Information supplied »
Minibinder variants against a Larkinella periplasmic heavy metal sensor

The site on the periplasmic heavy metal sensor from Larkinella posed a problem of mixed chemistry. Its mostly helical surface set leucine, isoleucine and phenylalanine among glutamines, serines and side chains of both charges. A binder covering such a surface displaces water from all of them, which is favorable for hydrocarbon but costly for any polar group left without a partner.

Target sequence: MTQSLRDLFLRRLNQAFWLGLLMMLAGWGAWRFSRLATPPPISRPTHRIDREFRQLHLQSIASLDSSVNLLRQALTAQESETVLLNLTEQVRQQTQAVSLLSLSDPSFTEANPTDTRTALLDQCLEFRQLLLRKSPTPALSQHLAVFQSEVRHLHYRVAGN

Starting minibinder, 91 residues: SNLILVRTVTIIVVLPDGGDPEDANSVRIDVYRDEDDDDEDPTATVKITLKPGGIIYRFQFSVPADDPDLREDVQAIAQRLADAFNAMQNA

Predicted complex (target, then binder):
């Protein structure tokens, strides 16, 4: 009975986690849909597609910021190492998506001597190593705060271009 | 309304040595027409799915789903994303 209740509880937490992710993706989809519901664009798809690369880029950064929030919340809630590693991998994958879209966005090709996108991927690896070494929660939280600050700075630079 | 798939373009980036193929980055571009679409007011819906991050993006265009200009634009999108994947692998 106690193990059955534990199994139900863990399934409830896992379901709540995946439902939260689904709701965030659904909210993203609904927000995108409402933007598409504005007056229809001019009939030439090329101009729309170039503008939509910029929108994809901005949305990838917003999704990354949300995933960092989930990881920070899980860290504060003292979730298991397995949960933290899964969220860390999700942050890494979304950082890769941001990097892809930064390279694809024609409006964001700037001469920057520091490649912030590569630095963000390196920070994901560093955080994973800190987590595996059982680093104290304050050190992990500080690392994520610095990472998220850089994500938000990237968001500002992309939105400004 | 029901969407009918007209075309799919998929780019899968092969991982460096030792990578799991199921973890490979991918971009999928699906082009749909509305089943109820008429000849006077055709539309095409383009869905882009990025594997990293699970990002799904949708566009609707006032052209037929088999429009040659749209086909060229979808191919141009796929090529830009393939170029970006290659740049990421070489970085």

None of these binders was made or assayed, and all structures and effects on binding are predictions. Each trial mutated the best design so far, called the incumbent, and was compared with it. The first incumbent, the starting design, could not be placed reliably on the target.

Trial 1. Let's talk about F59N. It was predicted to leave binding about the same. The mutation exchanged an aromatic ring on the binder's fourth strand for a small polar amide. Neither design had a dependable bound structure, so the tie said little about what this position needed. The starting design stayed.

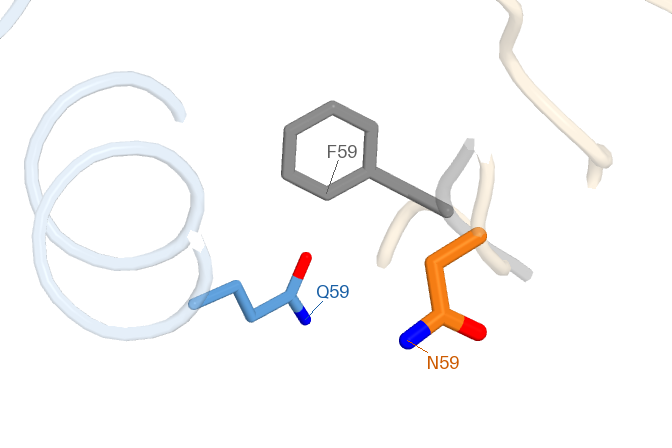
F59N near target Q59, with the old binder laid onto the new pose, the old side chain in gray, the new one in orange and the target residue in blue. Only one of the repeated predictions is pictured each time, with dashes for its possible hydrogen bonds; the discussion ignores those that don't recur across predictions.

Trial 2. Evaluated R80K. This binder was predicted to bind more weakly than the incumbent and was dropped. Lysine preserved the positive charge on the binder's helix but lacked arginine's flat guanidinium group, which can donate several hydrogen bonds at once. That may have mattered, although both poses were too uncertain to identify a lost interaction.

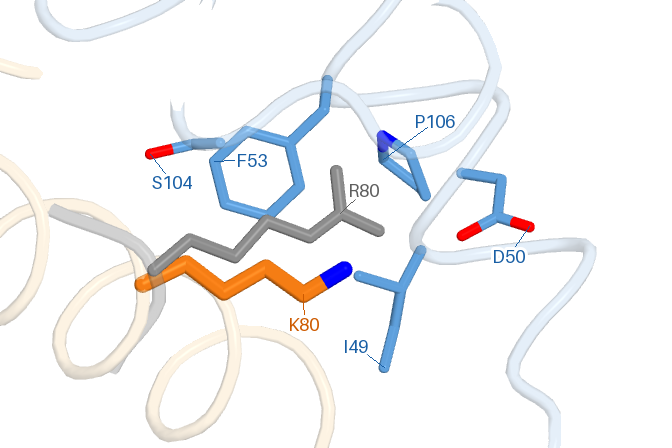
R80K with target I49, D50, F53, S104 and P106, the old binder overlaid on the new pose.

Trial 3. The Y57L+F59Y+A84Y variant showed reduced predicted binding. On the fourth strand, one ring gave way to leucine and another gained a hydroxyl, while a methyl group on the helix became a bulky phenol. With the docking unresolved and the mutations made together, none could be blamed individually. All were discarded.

Try it » Determine how many lines of the listing above include the word "were", and report that number only.

Solution to the exercise » 2